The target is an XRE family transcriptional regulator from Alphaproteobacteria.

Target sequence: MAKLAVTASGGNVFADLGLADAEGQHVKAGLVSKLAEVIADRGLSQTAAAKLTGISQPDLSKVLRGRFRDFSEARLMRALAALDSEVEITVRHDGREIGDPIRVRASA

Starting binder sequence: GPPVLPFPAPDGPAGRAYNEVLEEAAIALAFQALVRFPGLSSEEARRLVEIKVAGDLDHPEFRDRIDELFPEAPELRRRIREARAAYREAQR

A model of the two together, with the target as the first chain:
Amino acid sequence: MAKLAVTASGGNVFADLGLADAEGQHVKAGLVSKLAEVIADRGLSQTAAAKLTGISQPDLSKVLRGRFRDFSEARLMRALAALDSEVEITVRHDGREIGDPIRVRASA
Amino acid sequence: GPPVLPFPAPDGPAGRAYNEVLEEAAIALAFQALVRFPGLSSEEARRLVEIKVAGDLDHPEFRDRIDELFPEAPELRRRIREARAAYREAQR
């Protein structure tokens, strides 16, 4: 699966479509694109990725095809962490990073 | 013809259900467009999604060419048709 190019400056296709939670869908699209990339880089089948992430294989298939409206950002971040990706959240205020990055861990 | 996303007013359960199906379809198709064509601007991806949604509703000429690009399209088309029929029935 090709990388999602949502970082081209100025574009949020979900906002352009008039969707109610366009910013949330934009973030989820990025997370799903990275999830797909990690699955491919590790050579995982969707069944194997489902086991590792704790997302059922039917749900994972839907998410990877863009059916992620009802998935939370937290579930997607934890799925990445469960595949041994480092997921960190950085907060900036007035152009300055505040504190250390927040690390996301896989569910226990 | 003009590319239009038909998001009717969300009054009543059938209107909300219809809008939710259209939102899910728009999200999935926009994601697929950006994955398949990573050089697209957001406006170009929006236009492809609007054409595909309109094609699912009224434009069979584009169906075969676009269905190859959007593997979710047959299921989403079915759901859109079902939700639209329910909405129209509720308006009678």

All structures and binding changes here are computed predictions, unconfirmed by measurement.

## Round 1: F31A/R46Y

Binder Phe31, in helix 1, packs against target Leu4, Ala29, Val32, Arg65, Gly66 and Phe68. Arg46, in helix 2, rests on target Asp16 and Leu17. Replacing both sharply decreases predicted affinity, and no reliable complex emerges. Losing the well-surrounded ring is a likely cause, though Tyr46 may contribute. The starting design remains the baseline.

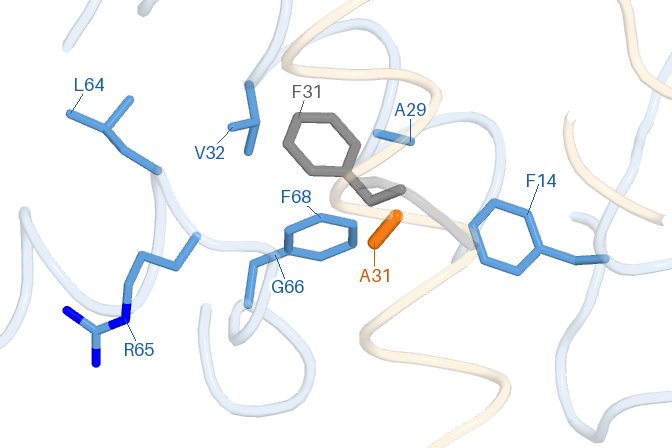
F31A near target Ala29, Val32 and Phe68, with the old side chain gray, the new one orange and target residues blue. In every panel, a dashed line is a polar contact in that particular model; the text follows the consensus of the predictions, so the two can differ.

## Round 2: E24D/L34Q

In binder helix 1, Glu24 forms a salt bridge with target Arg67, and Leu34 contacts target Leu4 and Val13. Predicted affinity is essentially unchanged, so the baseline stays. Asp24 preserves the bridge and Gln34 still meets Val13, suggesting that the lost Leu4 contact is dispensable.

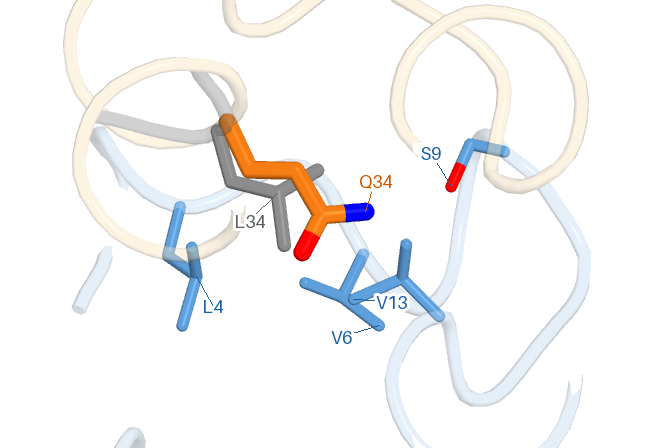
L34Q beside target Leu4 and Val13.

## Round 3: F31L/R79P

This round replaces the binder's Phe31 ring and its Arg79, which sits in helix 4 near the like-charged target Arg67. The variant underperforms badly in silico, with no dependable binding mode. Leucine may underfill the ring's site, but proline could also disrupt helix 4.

* * * * * * * * *

Task directions:
An exact copy of the lines above from the one with "All structures and" up to and including the one with "## Round 2: E24D/L34Q" is required; reproduce only those lines, omitting all pictures.

Solution to this exercise:
All structures and binding changes here are computed predictions, unconfirmed by measurement.

## Round 1: F31A/R46Y

Binder Phe31, in helix 1, packs against target Leu4, Ala29, Val32, Arg65, Gly66 and Phe68. Arg46, in helix 2, rests on target Asp16 and Leu17. Replacing both sharply decreases predicted affinity, and no reliable complex emerges. Losing the well-surrounded ring is a likely cause, though Tyr46 may contribute. The starting design remains the baseline.

F31A near target Ala29, Val32 and Phe68, with the old side chain gray, the new one orange and target residues blue. In every panel, a dashed line is a polar contact in that particular model; the text follows the consensus of the predictions, so the two can differ.

## Round 2: E24D/L34Q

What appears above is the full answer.